======== Material for this task

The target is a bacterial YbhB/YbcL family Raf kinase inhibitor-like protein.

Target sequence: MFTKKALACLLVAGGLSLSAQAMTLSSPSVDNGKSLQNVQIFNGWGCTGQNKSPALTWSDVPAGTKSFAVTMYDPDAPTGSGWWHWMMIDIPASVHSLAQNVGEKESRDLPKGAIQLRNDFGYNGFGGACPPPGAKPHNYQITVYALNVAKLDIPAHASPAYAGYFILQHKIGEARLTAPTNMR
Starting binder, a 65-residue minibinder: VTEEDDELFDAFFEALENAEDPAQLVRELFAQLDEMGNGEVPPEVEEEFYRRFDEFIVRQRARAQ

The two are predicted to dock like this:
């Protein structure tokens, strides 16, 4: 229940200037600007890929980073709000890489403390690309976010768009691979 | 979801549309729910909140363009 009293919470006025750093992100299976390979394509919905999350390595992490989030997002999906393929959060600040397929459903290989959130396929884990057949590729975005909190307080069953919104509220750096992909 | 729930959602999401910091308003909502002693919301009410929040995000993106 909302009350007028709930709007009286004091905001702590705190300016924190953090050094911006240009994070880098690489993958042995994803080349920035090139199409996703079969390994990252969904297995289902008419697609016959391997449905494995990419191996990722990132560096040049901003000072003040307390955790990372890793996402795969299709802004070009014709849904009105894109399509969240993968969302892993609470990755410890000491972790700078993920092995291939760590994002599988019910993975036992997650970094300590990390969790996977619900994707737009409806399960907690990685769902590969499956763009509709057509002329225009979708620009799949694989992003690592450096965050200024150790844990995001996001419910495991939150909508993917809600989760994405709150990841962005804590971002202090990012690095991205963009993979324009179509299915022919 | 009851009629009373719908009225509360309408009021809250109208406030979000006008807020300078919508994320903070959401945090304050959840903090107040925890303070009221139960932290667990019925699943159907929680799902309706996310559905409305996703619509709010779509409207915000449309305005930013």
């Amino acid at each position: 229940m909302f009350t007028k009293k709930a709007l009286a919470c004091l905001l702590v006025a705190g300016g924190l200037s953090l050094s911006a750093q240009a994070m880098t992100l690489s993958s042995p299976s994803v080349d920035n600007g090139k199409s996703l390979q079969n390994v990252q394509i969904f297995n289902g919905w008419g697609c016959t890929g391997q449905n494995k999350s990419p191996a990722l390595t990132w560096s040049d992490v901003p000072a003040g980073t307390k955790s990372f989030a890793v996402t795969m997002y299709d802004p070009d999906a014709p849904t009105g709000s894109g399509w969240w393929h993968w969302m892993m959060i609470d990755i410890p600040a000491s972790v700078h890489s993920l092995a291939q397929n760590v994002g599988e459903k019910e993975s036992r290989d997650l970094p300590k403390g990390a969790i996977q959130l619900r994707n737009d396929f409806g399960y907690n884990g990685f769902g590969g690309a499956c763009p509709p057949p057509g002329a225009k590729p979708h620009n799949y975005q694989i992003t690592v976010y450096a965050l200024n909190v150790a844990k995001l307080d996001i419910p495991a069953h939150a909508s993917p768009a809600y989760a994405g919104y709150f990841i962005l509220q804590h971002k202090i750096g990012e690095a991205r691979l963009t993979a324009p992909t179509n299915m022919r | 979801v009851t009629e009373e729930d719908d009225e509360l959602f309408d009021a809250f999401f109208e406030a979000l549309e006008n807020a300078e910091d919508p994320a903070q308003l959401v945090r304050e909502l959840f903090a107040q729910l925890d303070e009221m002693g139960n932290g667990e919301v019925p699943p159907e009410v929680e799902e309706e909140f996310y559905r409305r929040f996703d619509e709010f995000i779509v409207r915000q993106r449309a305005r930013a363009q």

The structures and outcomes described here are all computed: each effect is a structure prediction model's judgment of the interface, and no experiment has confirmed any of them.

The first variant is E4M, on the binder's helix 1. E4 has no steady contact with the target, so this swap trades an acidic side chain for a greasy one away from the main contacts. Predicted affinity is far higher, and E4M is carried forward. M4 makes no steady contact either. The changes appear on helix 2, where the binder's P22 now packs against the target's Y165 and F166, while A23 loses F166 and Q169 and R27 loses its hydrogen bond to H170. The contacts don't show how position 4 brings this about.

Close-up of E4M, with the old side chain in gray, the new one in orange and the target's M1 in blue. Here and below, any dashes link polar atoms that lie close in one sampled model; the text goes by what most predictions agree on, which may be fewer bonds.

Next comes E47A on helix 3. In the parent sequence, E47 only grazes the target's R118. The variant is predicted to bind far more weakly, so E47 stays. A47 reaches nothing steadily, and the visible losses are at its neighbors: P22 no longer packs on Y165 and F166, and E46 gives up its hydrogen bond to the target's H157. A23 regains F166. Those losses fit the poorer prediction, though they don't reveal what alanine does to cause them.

================

**What is needed**
Copy the records above, keeping each line identical.

**Answer space**
The target is a bacterial YbhB/YbcL family Raf kinase inhibitor-like protein.

Target sequence: MFTKKALACLLVAGGLSLSAQAMTLSSPSVDNGKSLQNVQIFNGWGCTGQNKSPALTWSDVPAGTKSFAVTMYDPDAPTGSGWWHWMMIDIPASVHSLAQNVGEKESRDLPKGAIQLRNDFGYNGFGGACPPPGAKPHNYQITVYALNVAKLDIPAHASPAYAGYFILQHKIGEARLTAPTNMR
Starting binder, a 65-residue minibinder: VTEEDDELFDAFFEALENAEDPAQLVRELFAQLDEMGNGEVPPEVEEEFYRRFDEFIVRQRARAQ

The two are predicted to dock like this:
């Protein structure tokens, strides 16, 4: 229940200037600007890929980073709000890489403390690309976010768009691979 | 979801549309729910909140363009 009293919470006025750093992100299976390979394509919905999350390595992490989030997002999906393929959060600040397929459903290989959130396929884990057949590729975005909190307080069953919104509220750096992909 | 729930959602999401910091308003909502002693919301009410929040995000993106 909302009350007028709930709007009286004091905001702590705190300016924190953090050094911006240009994070880098690489993958042995994803080349920035090139199409996703079969390994990252969904297995289902008419697609016959391997449905494995990419191996990722990132560096040049901003000072003040307390955790990372890793996402795969299709802004070009014709849904009105894109399509969240993968969302892993609470990755410890000491972790700078993920092995291939760590994002599988019910993975036992997650970094300590990390969790996977619900994707737009409806399960907690990685769902590969499956763009509709057509002329225009979708620009799949694989992003690592450096965050200024150790844990995001996001419910495991939150909508993917809600989760994405709150990841962005804590971002202090990012690095991205963009993979324009179509299915022919 | 009851009629009373719908009225509360309408009021809250109208406030979000006008807020300078919508994320903070959401945090304050959840903090107040925890303070009221139960932290667990019925699943159907929680799902309706996310559905409305996703619509709010779509409207915000449309305005930013």
């Amino acid at each position: 229940m909302f009350t007028k009293k709930a709007l009286a919470c004091l905001l702590v006025a705190g300016g924190l200037s953090l050094s911006a750093q240009a994070m880098t992100l690489s993958s042995p299976s994803v080349d920035n600007g090139k199409s996703l390979q079969n390994v990252q394509i969904f297995n289902g919905w008419g697609c016959t890929g391997q449905n494995k999350s990419p191996a990722l390595t990132w560096s040049d992490v901003p000072a003040g980073t307390k955790s990372f989030a890793v996402t795969m997002y299709d802004p070009d999906a014709p849904t009105g709000s894109g399509w969240w393929h993968w969302m892993m959060i609470d990755i410890p600040a000491s972790v700078h890489s993920l092995a291939q397929n760590v994002g599988e459903k019910e993975s036992r290989d997650l970094p300590k403390g990390a969790i996977q959130l619900r994707n737009d396929f409806g399960y907690n884990g990685f769902g590969g690309a499956c763009p509709p057949p057509g002329a225009k590729p979708h620009n799949y975005q694989i992003t690592v976010y450096a965050l200024n909190v150790a844990k995001l307080d996001i419910p495991a069953h939150a909508s993917p768009a809600y989760a994405g919104y709150f990841i962005l509220q804590h971002k202090i750096g990012e690095a991205r691979l963009t993979a324009p992909t179509n299915m022919r | 979801v009851t009629e009373e729930d719908d009225e509360l959602f309408d009021a809250f999401f109208e406030a979000l549309e006008n807020a300078e910091d919508p994320a903070q308003l959401v945090r304050e909502l959840f903090a107040q729910l925890d303070e009221m002693g139960n932290g667990e919301v019925p699943p159907e009410v929680e799902e309706e909140f996310y559905r409305r929040f996703d619509e709010f995000i779509v409207r915000q993106r449309a305005r930013a363009q």

The structures and outcomes described here are all computed: each effect is a structure prediction model's judgment of the interface, and no experiment has confirmed any of them.

The first variant is E4M, on the binder's helix 1. E4 has no steady contact with the target, so this swap trades an acidic side chain for a greasy one away from the main contacts. Predicted affinity is far higher, and E4M is carried forward. M4 makes no steady contact either. The changes appear on helix 2, where the binder's P22 now packs against the target's Y165 and F166, while A23 loses F166 and Q169 and R27 loses its hydrogen bond to H170. The contacts don't show how position 4 brings this about.

Close-up of E4M, with the old side chain in gray, the new one in orange and the target's M1 in blue. Here and below, any dashes link polar atoms that lie close in one sampled model; the text goes by what most predictions agree on, which may be fewer bonds.

Next comes E47A on helix 3. In the parent sequence, E47 only grazes the target's R118. The variant is predicted to bind far more weakly, so E47 stays. A47 reaches nothing steadily, and the visible losses are at its neighbors: P22 no longer packs on Y165 and F166, and E46 gives up its hydrogen bond to the target's H157. A23 regains F166. Those losses fit the poorer prediction, though they don't reveal what alanine does to cause them.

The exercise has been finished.